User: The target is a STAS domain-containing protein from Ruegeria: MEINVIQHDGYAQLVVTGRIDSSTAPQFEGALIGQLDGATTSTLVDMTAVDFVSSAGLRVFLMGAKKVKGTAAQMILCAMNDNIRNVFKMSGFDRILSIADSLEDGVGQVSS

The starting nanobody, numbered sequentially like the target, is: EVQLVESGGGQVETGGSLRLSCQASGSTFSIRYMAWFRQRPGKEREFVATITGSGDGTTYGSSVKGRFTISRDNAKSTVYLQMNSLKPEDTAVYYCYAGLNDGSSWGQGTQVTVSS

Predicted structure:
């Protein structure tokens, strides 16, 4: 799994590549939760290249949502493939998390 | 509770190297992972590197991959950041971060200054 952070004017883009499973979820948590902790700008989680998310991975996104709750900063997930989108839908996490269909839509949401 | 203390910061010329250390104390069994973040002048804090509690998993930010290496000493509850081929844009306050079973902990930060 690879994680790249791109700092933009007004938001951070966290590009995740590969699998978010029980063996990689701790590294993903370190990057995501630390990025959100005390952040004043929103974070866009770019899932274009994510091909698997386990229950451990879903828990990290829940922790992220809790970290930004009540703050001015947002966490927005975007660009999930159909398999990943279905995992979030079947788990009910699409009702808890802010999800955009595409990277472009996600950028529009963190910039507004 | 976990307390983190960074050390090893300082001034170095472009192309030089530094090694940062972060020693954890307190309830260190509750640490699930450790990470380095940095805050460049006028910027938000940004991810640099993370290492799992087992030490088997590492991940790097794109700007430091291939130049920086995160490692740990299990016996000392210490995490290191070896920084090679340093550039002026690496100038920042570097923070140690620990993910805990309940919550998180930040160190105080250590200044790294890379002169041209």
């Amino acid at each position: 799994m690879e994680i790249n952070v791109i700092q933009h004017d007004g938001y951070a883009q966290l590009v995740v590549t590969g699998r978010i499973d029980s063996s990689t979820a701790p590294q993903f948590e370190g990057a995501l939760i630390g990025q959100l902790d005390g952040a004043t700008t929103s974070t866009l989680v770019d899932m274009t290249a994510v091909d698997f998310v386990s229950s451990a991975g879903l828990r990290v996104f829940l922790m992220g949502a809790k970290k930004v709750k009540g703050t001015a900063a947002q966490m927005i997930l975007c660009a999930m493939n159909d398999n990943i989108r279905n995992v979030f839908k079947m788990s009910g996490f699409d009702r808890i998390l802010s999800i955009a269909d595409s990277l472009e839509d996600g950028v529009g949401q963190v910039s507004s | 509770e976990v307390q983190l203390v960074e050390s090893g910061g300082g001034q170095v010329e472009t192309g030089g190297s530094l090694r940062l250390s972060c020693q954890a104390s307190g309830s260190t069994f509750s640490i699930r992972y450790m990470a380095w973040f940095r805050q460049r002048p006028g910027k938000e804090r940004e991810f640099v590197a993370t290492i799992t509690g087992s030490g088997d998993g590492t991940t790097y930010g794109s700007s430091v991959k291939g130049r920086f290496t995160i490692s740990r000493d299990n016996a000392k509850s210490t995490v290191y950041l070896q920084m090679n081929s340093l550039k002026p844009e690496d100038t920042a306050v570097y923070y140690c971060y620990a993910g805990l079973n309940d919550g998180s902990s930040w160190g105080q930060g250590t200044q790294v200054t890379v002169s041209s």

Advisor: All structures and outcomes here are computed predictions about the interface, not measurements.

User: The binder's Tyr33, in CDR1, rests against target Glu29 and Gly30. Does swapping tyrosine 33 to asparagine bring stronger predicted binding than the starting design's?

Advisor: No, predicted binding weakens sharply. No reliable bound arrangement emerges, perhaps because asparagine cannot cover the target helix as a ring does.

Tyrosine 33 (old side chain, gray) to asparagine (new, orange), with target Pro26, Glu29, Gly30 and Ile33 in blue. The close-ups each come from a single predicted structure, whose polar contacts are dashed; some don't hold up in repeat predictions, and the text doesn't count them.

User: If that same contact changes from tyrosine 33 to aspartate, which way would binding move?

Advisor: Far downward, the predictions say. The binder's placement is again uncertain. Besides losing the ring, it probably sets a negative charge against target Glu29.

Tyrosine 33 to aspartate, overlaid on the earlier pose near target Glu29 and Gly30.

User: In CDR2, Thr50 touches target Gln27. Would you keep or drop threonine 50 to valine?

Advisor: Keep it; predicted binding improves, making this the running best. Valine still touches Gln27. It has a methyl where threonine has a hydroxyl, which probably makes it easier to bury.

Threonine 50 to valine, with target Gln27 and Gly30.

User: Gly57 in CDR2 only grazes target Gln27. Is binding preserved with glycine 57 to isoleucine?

-=-=-

**PROBLEM STATEMENT**
Your job is to reproduce the data in full, with every line intact.

**TASK ANSWER**
User: The target is a STAS domain-containing protein from Ruegeria: MEINVIQHDGYAQLVVTGRIDSSTAPQFEGALIGQLDGATTSTLVDMTAVDFVSSAGLRVFLMGAKKVKGTAAQMILCAMNDNIRNVFKMSGFDRILSIADSLEDGVGQVSS

The starting nanobody, numbered sequentially like the target, is: EVQLVESGGGQVETGGSLRLSCQASGSTFSIRYMAWFRQRPGKEREFVATITGSGDGTTYGSSVKGRFTISRDNAKSTVYLQMNSLKPEDTAVYYCYAGLNDGSSWGQGTQVTVSS

Predicted structure:
């Protein structure tokens, strides 16, 4: 799994590549939760290249949502493939998390 | 509770190297992972590197991959950041971060200054 952070004017883009499973979820948590902790700008989680998310991975996104709750900063997930989108839908996490269909839509949401 | 203390910061010329250390104390069994973040002048804090509690998993930010290496000493509850081929844009306050079973902990930060 690879994680790249791109700092933009007004938001951070966290590009995740590969699998978010029980063996990689701790590294993903370190990057995501630390990025959100005390952040004043929103974070866009770019899932274009994510091909698997386990229950451990879903828990990290829940922790992220809790970290930004009540703050001015947002966490927005975007660009999930159909398999990943279905995992979030079947788990009910699409009702808890802010999800955009595409990277472009996600950028529009963190910039507004 | 976990307390983190960074050390090893300082001034170095472009192309030089530094090694940062972060020693954890307190309830260190509750640490699930450790990470380095940095805050460049006028910027938000940004991810640099993370290492799992087992030490088997590492991940790097794109700007430091291939130049920086995160490692740990299990016996000392210490995490290191070896920084090679340093550039002026690496100038920042570097923070140690620990993910805990309940919550998180930040160190105080250590200044790294890379002169041209």
């Amino acid at each position: 799994m690879e994680i790249n952070v791109i700092q933009h004017d007004g938001y951070a883009q966290l590009v995740v590549t590969g699998r978010i499973d029980s063996s990689t979820a701790p590294q993903f948590e370190g990057a995501l939760i630390g990025q959100l902790d005390g952040a004043t700008t929103s974070t866009l989680v770019d899932m274009t290249a994510v091909d698997f998310v386990s229950s451990a991975g879903l828990r990290v996104f829940l922790m992220g949502a809790k970290k930004v709750k009540g703050t001015a900063a947002q966490m927005i997930l975007c660009a999930m493939n159909d398999n990943i989108r279905n995992v979030f839908k079947m788990s009910g996490f699409d009702r808890i998390l802010s999800i955009a269909d595409s990277l472009e839509d996600g950028v529009g949401q963190v910039s507004s | 509770e976990v307390q983190l203390v960074e050390s090893g910061g300082g001034q170095v010329e472009t192309g030089g190297s530094l090694r940062l250390s972060c020693q954890a104390s307190g309830s260190t069994f509750s640490i699930r992972y450790m990470a380095w973040f940095r805050q460049r002048p006028g910027k938000e804090r940004e991810f640099v590197a993370t290492i799992t509690g087992s030490g088997d998993g590492t991940t790097y930010g794109s700007s430091v991959k291939g130049r920086f290496t995160i490692s740990r000493d299990n016996a000392k509850s210490t995490v290191y950041l070896q920084m090679n081929s340093l550039k002026p844009e690496d100038t920042a306050v570097y923070y140690c971060y620990a993910g805990l079973n309940d919550g998180s902990s930040w160190g105080q930060g250590t200044q790294v200054t890379v002169s041209s």

Advisor: All structures and outcomes here are computed predictions about the interface, not measurements.

User: The binder's Tyr33, in CDR1, rests against target Glu29 and Gly30. Does swapping tyrosine 33 to asparagine bring stronger predicted binding than the starting design's?

Advisor: No, predicted binding weakens sharply. No reliable bound arrangement emerges, perhaps because asparagine cannot cover the target helix as a ring does.

Tyrosine 33 (old side chain, gray) to asparagine (new, orange), with target Pro26, Glu29, Gly30 and Ile33 in blue. The close-ups each come from a single predicted structure, whose polar contacts are dashed; some don't hold up in repeat predictions, and the text doesn't count them.

User: If that same contact changes from tyrosine 33 to aspartate, which way would binding move?

Advisor: Far downward, the predictions say. The binder's placement is again uncertain. Besides losing the ring, it probably sets a negative charge against target Glu29.

Tyrosine 33 to aspartate, overlaid on the earlier pose near target Glu29 and Gly30.

User: In CDR2, Thr50 touches target Gln27. Would you keep or drop threonine 50 to valine?

Advisor: Keep it; predicted binding improves, making this the running best. Valine still touches Gln27. It has a methyl where threonine has a hydroxyl, which probably makes it easier to bury.

Threonine 50 to valine, with target Gln27 and Gly30.

User: Gly57 in CDR2 only grazes target Gln27. Is binding preserved with glycine 57 to isoleucine?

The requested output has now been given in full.